Using the fact that \begin{align*}(a|b \ \land \ a|c) &\implies a|(b+c) \\ a|b &\implies a| bc \\ (a|b \ \land \ b|c) &\implies a|c \end{align*}
then I want to prove $\equiv_d$ is an equivalence relation on $\mathbb Z$ for every positive integer $d$
I'm pretty confused on this, but so far what I have done is attempt to show reflexivity and symmetry, but not yet transitivity and I don't know how to apply the predicates above. For reflexivity I said $dRd \implies d-d \in \mathbb Z, d\in \mathbb Z^+$, and since $0\in \mathbb Z$ then there is a reflexive relation. For symmetry I said if we take any $k\in \mathbb Z$, then $dRk \implies kRd$. So then $d-k \in \mathbb Z, k-d \in \mathbb Z$. Since $d-k=c, k-d=-c$ then symmetry is satisfied. And it is this point I don't know how to continue further.

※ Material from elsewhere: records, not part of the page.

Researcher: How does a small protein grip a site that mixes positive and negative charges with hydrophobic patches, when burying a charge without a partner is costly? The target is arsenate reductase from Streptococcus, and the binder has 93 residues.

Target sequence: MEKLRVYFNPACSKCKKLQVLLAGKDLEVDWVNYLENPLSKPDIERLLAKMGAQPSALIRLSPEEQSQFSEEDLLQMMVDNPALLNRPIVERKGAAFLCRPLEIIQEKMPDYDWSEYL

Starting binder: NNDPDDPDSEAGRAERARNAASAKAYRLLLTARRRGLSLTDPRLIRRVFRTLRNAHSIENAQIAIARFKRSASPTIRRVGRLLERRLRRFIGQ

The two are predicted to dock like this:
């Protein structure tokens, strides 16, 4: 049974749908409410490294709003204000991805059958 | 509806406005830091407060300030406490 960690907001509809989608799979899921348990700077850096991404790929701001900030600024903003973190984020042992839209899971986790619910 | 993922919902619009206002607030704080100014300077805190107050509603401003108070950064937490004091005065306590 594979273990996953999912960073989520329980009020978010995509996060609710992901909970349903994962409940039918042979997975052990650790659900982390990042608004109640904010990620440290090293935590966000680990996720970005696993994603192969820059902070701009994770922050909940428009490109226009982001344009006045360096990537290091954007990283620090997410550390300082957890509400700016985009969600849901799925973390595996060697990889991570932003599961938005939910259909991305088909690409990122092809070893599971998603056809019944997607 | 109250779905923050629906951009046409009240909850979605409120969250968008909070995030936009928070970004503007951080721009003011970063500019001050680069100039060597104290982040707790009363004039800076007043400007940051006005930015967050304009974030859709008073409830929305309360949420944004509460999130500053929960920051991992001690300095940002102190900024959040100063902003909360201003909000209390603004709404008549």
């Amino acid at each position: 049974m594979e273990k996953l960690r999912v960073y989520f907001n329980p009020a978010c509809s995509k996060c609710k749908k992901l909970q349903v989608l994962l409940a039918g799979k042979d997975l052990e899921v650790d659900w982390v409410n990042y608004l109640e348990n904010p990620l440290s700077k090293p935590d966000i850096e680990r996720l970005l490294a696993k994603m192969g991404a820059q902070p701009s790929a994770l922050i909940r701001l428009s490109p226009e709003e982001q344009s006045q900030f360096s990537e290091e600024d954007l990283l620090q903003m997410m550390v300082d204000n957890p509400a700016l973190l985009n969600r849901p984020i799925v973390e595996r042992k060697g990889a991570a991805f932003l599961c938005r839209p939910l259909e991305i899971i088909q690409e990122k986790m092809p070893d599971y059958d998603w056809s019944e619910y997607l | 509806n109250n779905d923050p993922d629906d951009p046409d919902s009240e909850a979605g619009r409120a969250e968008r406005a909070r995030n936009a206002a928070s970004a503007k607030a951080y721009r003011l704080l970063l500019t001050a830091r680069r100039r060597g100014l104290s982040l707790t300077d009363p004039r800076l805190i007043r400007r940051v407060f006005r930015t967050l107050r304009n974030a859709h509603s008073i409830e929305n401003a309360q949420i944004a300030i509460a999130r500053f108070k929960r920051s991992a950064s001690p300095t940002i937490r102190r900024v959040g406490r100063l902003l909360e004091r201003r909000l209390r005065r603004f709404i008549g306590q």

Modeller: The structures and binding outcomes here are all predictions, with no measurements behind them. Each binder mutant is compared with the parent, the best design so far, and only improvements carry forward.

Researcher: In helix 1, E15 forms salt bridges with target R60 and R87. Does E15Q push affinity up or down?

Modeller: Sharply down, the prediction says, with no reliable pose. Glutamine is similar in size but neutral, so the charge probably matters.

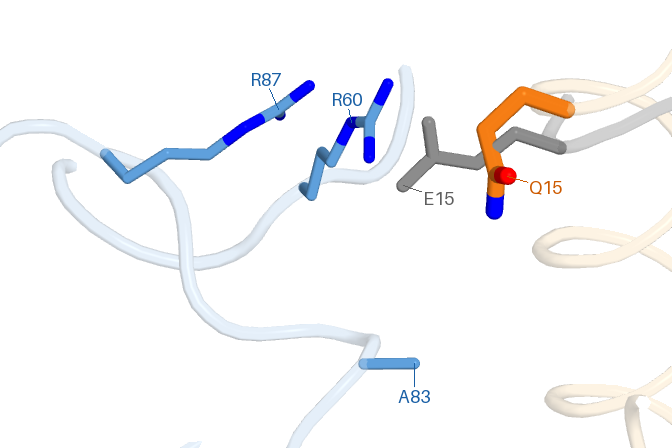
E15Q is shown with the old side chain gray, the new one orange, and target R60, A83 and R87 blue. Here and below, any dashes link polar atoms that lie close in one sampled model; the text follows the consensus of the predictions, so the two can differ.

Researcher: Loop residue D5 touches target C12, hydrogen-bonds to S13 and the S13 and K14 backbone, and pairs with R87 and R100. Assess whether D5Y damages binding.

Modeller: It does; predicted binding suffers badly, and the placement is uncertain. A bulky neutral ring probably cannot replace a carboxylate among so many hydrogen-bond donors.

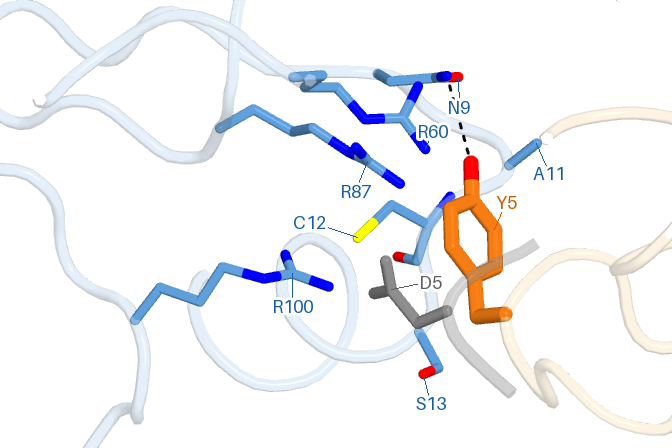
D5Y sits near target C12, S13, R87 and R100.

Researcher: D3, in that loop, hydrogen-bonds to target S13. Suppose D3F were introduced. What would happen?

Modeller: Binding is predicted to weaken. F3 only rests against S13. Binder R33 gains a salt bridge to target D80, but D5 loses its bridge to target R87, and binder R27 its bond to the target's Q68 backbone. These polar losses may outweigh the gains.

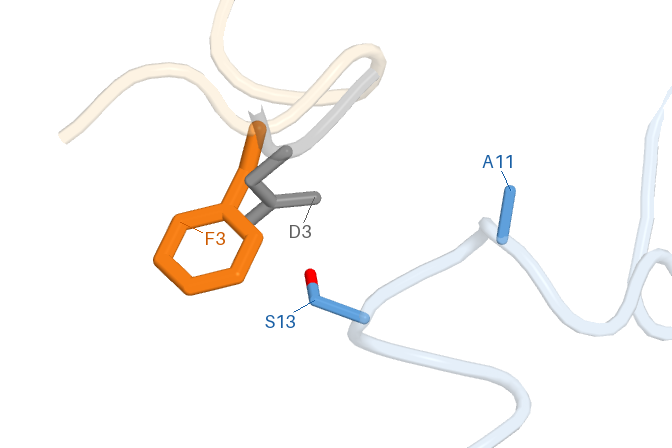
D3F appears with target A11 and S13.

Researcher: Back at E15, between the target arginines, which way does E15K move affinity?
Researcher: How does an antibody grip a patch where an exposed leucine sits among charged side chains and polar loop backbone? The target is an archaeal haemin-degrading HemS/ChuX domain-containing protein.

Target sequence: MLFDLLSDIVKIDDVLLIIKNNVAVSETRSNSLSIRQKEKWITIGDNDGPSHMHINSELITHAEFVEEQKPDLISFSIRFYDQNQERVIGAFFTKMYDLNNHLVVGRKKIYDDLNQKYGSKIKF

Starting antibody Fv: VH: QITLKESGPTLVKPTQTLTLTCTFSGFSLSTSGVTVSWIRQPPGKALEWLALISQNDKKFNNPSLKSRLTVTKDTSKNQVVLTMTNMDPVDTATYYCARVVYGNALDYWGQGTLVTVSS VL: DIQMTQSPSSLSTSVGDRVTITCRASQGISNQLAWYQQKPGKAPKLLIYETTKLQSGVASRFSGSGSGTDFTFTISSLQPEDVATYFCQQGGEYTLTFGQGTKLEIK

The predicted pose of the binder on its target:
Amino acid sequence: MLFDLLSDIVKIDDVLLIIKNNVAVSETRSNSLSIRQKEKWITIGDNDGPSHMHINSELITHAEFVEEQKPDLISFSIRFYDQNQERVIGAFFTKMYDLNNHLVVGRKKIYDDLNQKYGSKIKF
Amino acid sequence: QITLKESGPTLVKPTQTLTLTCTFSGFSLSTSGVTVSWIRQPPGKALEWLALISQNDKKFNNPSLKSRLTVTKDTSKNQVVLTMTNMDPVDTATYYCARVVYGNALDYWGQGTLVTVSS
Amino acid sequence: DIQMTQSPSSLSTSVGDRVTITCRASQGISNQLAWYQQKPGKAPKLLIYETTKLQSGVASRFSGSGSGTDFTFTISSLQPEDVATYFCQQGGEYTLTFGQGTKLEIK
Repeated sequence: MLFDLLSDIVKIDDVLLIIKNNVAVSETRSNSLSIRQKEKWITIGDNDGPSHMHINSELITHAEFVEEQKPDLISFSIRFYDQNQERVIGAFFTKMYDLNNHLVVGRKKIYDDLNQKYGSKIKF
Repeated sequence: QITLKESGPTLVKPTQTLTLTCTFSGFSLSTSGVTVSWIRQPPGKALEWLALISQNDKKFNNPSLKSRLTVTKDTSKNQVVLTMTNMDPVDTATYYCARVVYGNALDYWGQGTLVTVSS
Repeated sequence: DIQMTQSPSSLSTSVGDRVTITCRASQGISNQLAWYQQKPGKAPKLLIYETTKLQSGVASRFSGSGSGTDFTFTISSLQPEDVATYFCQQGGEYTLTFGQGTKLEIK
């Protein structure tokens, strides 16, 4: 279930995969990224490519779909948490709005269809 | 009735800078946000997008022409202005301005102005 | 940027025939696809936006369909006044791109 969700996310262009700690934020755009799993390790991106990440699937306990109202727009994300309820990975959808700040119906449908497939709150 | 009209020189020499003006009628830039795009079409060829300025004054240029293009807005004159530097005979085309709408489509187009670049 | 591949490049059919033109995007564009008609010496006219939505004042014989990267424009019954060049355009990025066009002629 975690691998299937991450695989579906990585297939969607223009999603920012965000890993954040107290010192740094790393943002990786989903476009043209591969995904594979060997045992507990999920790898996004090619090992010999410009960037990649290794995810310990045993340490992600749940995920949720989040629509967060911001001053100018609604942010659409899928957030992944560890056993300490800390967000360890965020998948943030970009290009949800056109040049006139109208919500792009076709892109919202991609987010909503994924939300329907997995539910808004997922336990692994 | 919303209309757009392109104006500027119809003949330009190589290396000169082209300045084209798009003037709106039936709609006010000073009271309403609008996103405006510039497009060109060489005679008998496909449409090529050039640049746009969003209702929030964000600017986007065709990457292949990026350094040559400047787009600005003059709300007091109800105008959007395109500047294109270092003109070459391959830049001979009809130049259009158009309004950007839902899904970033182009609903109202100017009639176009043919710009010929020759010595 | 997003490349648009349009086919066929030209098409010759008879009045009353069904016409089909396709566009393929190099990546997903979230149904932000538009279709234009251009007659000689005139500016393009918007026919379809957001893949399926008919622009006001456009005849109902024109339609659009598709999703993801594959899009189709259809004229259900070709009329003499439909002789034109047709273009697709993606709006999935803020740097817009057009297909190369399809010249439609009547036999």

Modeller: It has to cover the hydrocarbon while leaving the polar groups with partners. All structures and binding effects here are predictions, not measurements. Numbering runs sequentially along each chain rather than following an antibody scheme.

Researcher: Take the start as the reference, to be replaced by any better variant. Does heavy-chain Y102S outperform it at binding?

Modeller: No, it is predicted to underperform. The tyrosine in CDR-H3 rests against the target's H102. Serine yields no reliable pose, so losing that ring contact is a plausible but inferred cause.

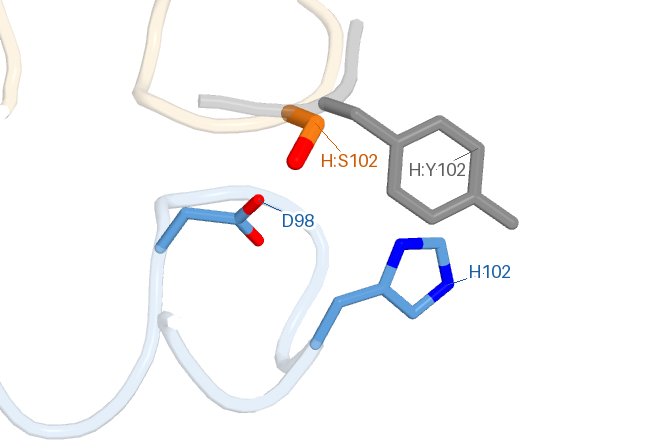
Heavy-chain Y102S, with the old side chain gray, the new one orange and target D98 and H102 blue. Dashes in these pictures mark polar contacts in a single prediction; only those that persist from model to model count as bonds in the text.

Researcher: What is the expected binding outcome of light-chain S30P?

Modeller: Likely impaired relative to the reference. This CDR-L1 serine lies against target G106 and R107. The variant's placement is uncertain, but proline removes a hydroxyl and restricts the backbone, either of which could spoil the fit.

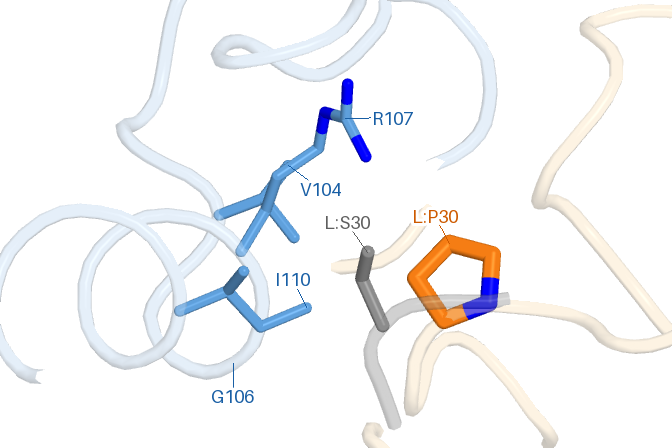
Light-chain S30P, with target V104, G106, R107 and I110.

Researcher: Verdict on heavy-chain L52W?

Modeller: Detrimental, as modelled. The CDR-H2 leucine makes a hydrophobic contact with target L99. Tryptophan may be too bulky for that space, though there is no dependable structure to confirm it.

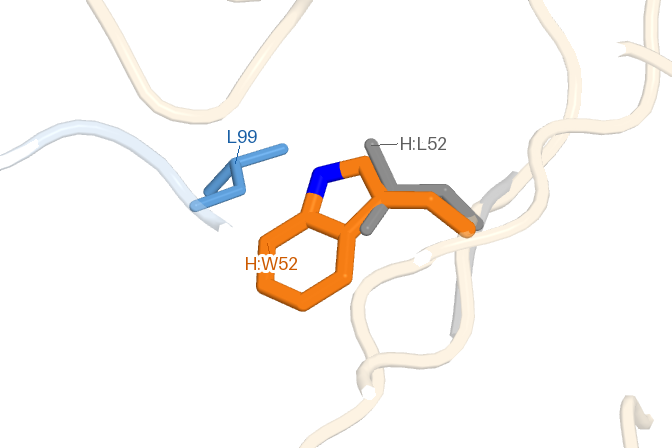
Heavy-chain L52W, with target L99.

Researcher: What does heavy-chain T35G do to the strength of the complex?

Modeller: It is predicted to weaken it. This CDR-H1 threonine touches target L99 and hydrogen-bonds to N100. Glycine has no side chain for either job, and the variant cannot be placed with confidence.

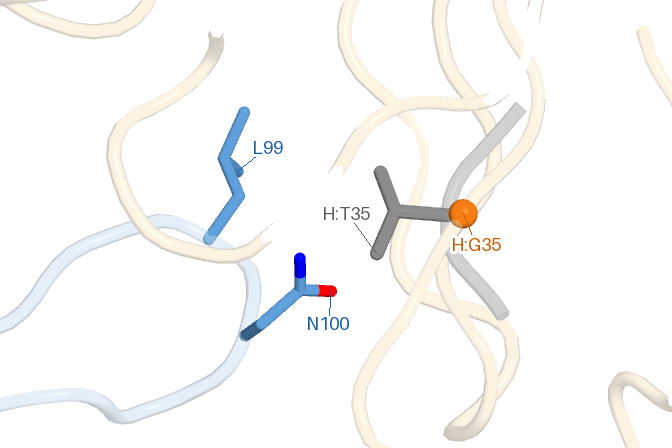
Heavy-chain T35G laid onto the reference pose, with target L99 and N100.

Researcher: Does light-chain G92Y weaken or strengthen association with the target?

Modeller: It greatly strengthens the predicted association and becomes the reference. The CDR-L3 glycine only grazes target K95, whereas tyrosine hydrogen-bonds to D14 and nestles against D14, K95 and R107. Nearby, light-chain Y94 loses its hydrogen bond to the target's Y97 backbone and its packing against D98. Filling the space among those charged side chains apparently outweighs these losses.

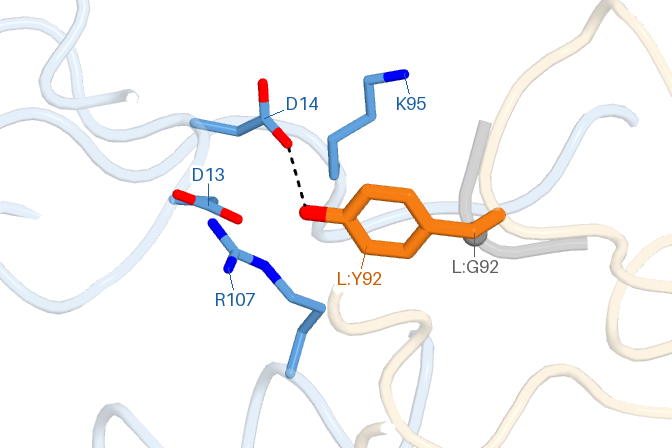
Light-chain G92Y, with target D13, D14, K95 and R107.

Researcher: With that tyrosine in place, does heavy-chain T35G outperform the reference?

Reflexive: For every $a \in \mathbb Z$, $a\equiv a\pmod d$.
Pf: $d= 1\cdot d$ so $d|d$. So $d|d\times 0 = 0=a -a$ for any $a\in \mathbb Z$. So $a\equiv a \pmod d$.
Definition of $a\equiv a \pmod d$ is that $d|(a-a)$ or in other words $d|0$. Does $d|0$?
Well $d|d$ so $d|d\cdot 0=0=a-a$. So yes it does. So $d|a-a$ so $a \equiv a \pmod d$ for all $a\in \mathbb Z$. So $\equiv_d$ is reflexive.
Symmetric: For every $a,b \in \mathbb Z$ where $a\equiv b\pmod d$ then $b \equiv a \pmod d$.
Proof: $a\equiv b\pmod p$ means $d|a-b$. So $d|-1(a-b) = b-a$. So that means $b\equiv \pmod d$. SO if $a \equiv b \pmod d$ then $b\equiv a \pmod d$. So $\equiv_d$ is symmetric.
Transitive. If $a \equiv b\pmod d$ and $b\equiv c \pmod d$ then $a\equiv c\pmod d$.
Proof. If $a \equiv b \pmod d$ then $d|(a-b)$. And if $b\equiv c\pmod d$ then $d|(b-c)$.
So $d|(a-b) + (b-c) = a-c$.
So $a\equiv c \pmod d$. So $\equiv_d$ is transitive.